WORK INSTRUCTIONS: Each line from the opening of the listing below through the line that contains "The predicted pose" is to be output exactly as written.

SUPPLIED RECORDS:
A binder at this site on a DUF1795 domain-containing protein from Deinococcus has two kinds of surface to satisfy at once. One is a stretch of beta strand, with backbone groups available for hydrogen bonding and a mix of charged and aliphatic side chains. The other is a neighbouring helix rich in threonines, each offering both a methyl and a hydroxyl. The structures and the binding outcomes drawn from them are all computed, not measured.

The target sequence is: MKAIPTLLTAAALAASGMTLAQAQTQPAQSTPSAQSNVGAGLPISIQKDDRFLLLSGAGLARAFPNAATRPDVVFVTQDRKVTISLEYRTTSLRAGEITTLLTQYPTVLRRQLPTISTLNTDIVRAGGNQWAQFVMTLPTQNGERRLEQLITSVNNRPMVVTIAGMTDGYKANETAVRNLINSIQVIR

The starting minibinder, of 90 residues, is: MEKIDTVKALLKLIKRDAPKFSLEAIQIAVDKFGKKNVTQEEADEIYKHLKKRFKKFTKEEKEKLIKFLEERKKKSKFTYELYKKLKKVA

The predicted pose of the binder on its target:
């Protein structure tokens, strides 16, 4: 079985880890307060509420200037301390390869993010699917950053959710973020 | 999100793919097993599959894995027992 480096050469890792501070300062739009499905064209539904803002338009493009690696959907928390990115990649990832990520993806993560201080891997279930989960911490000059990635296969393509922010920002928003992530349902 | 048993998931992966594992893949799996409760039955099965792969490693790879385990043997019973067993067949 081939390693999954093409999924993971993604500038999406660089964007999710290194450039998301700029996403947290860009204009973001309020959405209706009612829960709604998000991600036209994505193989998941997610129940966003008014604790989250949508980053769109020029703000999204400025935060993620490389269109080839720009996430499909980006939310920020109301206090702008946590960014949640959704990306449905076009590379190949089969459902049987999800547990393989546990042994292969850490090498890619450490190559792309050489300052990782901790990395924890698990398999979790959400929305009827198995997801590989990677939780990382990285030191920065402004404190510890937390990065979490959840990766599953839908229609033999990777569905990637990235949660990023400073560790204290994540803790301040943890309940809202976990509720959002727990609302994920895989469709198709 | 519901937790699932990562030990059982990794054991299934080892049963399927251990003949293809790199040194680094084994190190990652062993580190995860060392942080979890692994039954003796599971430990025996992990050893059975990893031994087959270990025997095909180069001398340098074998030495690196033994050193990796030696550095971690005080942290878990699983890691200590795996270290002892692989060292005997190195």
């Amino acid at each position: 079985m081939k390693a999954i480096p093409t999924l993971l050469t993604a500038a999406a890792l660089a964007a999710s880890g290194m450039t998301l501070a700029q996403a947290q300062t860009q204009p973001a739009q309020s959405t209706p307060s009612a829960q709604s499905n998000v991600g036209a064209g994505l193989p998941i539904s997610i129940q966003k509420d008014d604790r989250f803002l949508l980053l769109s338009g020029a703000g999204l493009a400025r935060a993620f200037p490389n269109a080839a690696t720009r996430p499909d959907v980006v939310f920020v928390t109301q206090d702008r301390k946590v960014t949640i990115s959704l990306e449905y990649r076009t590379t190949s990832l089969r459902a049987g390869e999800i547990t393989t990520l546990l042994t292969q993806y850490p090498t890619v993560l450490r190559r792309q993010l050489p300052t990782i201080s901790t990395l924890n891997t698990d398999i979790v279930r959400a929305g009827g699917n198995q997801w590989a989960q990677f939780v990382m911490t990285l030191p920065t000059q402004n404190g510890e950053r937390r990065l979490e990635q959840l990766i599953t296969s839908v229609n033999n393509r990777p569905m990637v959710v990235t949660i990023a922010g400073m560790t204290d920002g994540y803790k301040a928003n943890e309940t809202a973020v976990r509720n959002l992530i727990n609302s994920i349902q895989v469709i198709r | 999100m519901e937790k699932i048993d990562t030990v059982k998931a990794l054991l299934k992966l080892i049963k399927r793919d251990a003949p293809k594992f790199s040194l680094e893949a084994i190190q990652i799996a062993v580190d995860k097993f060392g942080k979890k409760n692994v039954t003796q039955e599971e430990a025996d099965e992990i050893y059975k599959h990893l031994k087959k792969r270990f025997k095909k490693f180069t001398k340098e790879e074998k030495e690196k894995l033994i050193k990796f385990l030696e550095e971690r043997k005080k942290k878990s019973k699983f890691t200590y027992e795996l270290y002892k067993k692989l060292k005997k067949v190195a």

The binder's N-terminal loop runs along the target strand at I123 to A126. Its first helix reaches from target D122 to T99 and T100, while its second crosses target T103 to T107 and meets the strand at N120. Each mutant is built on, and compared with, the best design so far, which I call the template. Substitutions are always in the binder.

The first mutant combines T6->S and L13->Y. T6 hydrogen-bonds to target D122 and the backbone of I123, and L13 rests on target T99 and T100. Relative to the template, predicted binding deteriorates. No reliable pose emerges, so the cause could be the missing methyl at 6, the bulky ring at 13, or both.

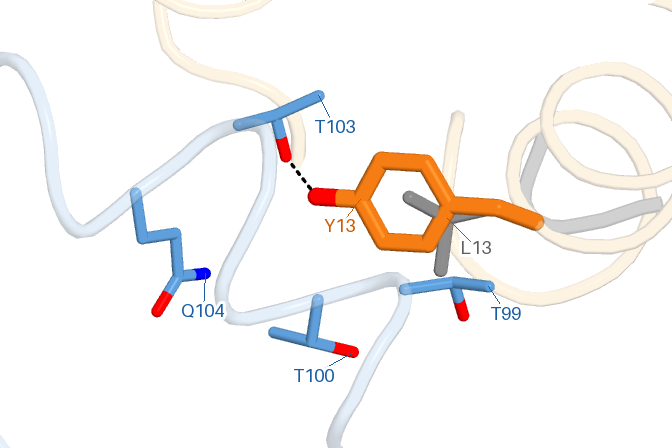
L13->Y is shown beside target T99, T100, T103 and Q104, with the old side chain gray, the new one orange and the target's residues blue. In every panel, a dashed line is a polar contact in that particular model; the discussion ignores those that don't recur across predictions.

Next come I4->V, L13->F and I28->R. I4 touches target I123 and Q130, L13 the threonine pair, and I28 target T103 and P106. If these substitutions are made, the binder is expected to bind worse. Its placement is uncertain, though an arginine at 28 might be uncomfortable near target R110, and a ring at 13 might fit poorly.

WRITTEN RESPONSE:
A binder at this site on a DUF1795 domain-containing protein from Deinococcus has two kinds of surface to satisfy at once. One is a stretch of beta strand, with backbone groups available for hydrogen bonding and a mix of charged and aliphatic side chains. The other is a neighbouring helix rich in threonines, each offering both a methyl and a hydroxyl. The structures and the binding outcomes drawn from them are all computed, not measured.

The target sequence is: MKAIPTLLTAAALAASGMTLAQAQTQPAQSTPSAQSNVGAGLPISIQKDDRFLLLSGAGLARAFPNAATRPDVVFVTQDRKVTISLEYRTTSLRAGEITTLLTQYPTVLRRQLPTISTLNTDIVRAGGNQWAQFVMTLPTQNGERRLEQLITSVNNRPMVVTIAGMTDGYKANETAVRNLINSIQVIR

The starting minibinder, of 90 residues, is: MEKIDTVKALLKLIKRDAPKFSLEAIQIAVDKFGKKNVTQEEADEIYKHLKKRFKKFTKEEKEKLIKFLEERKKKSKFTYELYKKLKKVA

The predicted pose of the binder on its target:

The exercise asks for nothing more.